→ WHAT THIS TASK INVOLVES:
Every line of the entries below that includes "racemase" belongs in the answer, copied as written.

Stored dataset items
- Opening Delimiter -

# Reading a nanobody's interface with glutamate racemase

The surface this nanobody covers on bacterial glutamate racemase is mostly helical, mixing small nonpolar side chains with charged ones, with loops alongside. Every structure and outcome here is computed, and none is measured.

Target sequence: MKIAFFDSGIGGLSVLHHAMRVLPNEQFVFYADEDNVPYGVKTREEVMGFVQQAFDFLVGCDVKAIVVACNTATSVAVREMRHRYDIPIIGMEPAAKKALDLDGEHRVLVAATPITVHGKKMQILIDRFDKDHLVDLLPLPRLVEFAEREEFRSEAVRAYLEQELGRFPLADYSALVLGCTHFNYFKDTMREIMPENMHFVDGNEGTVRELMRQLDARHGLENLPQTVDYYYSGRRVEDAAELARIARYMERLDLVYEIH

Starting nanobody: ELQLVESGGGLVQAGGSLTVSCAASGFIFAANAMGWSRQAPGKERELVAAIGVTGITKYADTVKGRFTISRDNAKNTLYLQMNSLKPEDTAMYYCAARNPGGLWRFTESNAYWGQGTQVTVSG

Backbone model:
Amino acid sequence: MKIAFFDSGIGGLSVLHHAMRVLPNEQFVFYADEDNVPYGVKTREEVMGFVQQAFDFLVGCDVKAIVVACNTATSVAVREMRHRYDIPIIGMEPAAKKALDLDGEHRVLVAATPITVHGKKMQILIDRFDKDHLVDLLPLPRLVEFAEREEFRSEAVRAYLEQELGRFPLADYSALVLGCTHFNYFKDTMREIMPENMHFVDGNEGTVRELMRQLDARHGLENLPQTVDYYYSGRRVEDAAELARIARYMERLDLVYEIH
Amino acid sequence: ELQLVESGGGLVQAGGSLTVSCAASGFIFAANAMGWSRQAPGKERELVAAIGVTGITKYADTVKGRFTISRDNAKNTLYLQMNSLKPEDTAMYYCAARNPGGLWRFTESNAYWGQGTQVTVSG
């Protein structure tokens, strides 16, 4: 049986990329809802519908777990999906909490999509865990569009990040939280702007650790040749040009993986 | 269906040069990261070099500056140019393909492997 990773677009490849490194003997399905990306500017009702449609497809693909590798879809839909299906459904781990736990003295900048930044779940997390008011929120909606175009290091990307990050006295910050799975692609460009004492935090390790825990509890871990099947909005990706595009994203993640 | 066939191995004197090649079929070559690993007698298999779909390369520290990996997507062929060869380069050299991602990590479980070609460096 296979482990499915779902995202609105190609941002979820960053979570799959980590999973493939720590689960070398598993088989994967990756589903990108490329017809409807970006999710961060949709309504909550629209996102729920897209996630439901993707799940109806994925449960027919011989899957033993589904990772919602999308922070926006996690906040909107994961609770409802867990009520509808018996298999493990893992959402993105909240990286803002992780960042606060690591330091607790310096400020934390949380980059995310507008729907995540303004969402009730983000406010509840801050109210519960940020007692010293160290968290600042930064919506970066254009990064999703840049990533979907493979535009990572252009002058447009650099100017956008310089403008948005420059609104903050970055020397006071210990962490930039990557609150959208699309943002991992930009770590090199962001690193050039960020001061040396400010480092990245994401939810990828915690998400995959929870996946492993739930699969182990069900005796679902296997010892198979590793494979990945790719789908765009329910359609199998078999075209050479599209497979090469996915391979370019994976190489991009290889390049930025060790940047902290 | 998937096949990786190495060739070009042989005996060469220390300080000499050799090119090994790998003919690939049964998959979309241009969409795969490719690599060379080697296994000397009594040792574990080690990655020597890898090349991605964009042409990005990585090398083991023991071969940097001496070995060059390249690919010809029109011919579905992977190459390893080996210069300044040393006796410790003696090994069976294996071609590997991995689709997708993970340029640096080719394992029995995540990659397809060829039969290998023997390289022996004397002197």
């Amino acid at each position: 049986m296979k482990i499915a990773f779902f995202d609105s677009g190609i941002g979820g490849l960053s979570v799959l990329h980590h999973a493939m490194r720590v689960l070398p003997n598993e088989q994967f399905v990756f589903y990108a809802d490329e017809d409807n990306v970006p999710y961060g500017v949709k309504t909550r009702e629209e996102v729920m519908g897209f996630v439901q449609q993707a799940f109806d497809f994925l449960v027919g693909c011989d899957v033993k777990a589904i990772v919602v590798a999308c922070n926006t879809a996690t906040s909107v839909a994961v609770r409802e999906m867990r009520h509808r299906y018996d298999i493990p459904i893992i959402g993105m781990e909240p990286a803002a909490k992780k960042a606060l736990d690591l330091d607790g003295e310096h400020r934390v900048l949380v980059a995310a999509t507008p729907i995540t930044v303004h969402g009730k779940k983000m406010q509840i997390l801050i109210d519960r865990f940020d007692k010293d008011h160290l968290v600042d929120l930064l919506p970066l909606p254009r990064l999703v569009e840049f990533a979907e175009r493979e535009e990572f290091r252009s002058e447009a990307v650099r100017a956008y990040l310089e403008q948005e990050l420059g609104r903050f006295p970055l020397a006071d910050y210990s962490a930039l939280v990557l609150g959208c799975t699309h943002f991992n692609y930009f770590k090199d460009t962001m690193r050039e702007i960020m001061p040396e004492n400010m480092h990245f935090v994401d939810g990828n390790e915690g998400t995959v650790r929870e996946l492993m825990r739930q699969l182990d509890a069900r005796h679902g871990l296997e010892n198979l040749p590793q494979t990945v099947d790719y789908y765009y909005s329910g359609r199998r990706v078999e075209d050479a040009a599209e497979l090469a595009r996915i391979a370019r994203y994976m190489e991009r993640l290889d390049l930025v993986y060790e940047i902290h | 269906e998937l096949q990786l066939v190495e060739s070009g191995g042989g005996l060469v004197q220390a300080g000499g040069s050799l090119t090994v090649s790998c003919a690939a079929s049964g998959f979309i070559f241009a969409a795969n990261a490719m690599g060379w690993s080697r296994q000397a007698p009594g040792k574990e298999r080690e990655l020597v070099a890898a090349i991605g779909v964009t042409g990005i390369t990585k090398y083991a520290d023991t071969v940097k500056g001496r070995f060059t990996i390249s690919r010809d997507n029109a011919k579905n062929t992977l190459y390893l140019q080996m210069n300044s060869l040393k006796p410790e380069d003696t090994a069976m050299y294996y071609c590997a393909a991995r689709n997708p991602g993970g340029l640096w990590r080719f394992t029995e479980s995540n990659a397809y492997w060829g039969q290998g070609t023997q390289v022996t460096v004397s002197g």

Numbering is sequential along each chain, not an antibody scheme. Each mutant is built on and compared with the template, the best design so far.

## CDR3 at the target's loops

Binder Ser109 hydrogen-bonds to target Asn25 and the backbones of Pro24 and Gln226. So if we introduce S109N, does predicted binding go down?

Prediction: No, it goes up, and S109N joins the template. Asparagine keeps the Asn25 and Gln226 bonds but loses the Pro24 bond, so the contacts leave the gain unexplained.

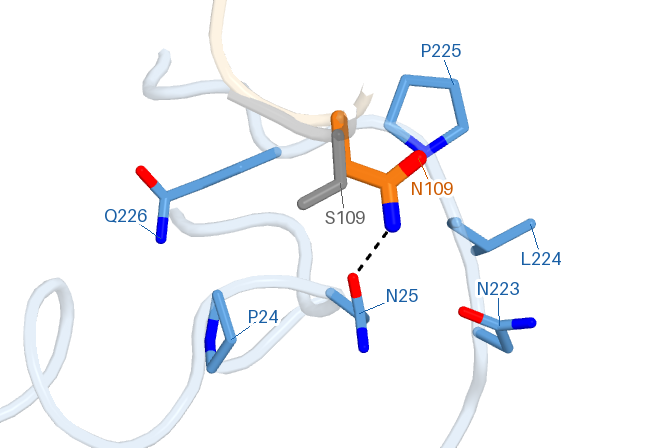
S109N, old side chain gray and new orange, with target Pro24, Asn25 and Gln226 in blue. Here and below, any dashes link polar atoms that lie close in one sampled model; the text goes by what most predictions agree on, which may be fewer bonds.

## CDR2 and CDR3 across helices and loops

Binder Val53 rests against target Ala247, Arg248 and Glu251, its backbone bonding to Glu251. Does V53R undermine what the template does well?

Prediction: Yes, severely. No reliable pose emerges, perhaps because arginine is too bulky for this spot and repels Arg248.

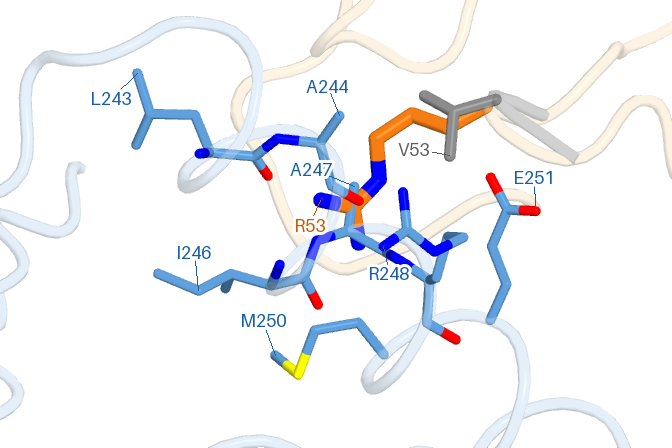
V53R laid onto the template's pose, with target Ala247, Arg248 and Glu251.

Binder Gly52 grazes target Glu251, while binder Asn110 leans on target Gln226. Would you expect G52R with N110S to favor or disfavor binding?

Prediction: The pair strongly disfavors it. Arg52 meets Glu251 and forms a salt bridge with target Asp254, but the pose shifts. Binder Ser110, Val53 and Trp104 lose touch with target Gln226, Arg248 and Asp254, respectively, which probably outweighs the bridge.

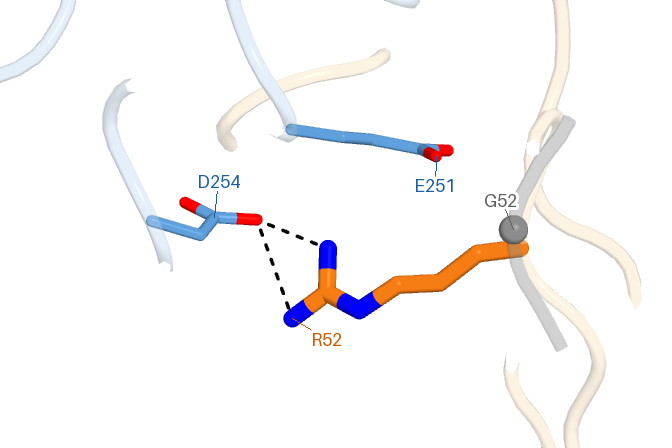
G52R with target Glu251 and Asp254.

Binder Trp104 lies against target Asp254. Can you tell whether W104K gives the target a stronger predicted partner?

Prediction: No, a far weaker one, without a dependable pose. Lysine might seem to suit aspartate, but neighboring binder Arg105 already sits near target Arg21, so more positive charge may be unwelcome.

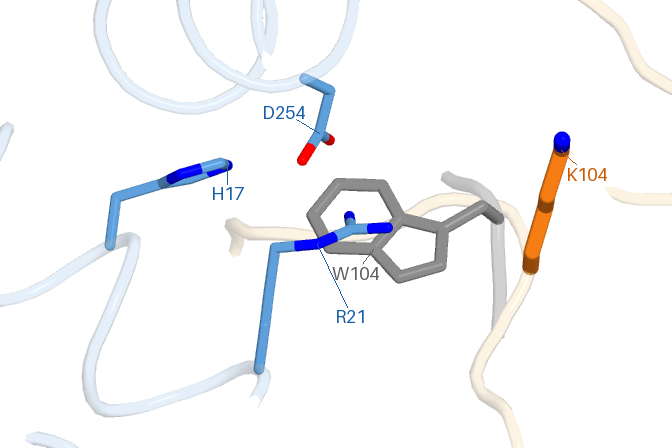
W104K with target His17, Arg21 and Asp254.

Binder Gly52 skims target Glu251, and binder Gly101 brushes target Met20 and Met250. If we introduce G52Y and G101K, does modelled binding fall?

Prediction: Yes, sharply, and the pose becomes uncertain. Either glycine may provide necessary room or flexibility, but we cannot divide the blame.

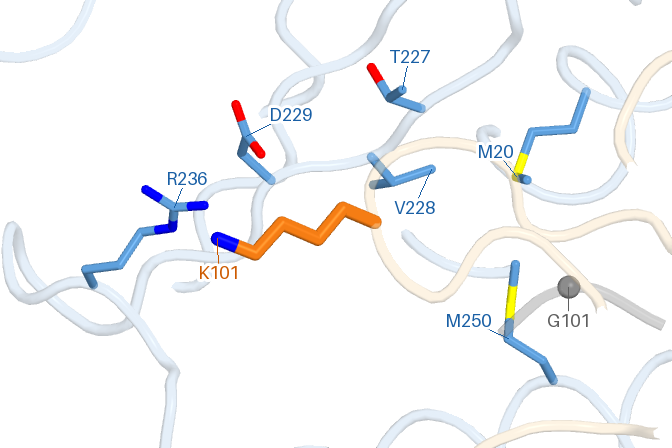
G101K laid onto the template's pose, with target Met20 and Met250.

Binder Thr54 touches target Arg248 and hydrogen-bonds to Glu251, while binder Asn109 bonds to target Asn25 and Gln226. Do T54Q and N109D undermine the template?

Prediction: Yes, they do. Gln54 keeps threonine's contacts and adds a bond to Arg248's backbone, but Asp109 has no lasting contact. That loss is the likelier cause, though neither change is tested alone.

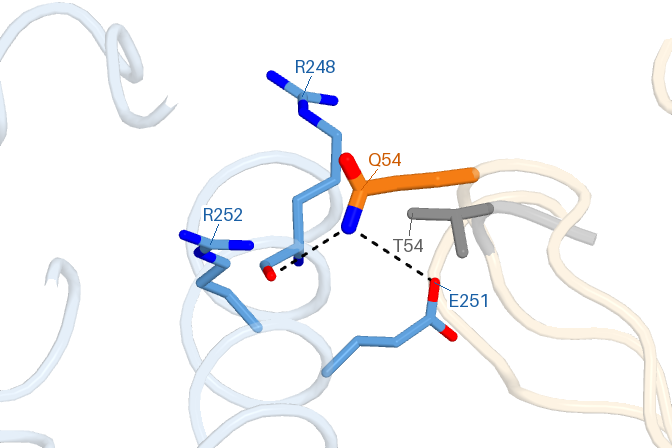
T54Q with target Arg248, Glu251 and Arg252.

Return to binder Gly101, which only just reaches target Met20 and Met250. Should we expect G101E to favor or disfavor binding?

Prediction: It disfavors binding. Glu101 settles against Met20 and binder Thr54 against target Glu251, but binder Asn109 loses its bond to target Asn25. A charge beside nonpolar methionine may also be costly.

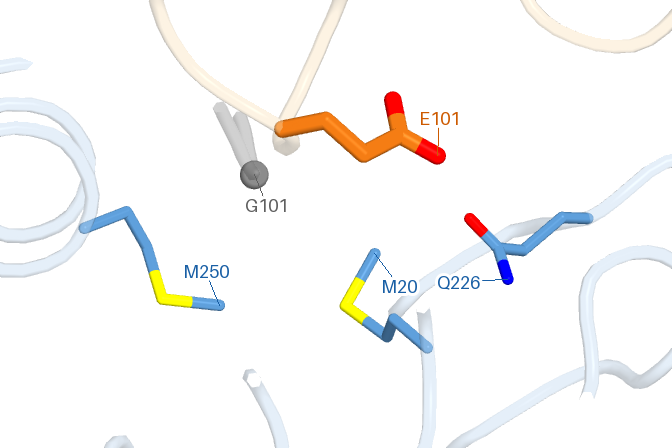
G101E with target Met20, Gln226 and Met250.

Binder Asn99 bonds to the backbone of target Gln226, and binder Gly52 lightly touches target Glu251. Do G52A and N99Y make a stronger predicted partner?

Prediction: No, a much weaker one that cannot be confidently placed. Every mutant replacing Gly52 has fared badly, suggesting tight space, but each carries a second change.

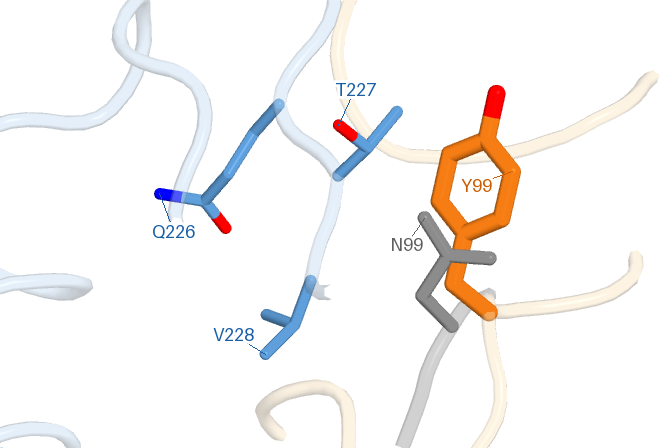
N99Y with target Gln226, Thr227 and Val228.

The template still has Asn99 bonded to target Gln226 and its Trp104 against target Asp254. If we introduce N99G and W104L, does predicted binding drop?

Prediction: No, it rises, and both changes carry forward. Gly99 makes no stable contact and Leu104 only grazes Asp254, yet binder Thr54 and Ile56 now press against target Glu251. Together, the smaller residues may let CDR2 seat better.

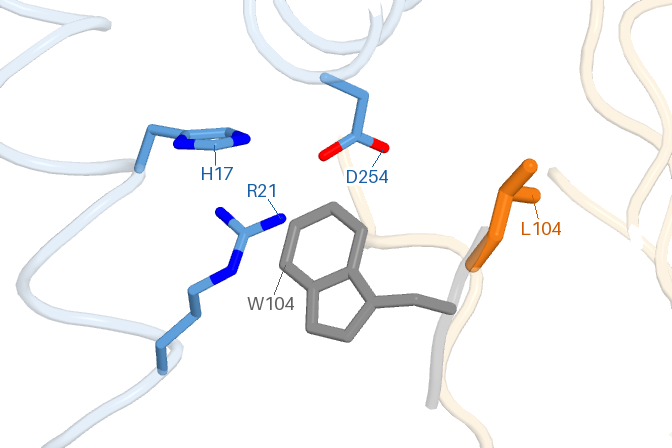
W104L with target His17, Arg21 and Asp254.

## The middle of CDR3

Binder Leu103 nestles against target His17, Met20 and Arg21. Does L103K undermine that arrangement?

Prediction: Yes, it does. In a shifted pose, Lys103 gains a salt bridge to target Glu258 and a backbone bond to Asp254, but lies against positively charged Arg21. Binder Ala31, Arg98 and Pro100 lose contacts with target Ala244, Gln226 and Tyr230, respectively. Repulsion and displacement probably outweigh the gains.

- Closing Delimiter -

→ TASK ANSWER:
# Reading a nanobody's interface with glutamate racemase
The surface this nanobody covers on bacterial glutamate racemase is mostly helical, mixing small nonpolar side chains with charged ones, with loops alongside. Every structure and outcome here is computed, and none is measured.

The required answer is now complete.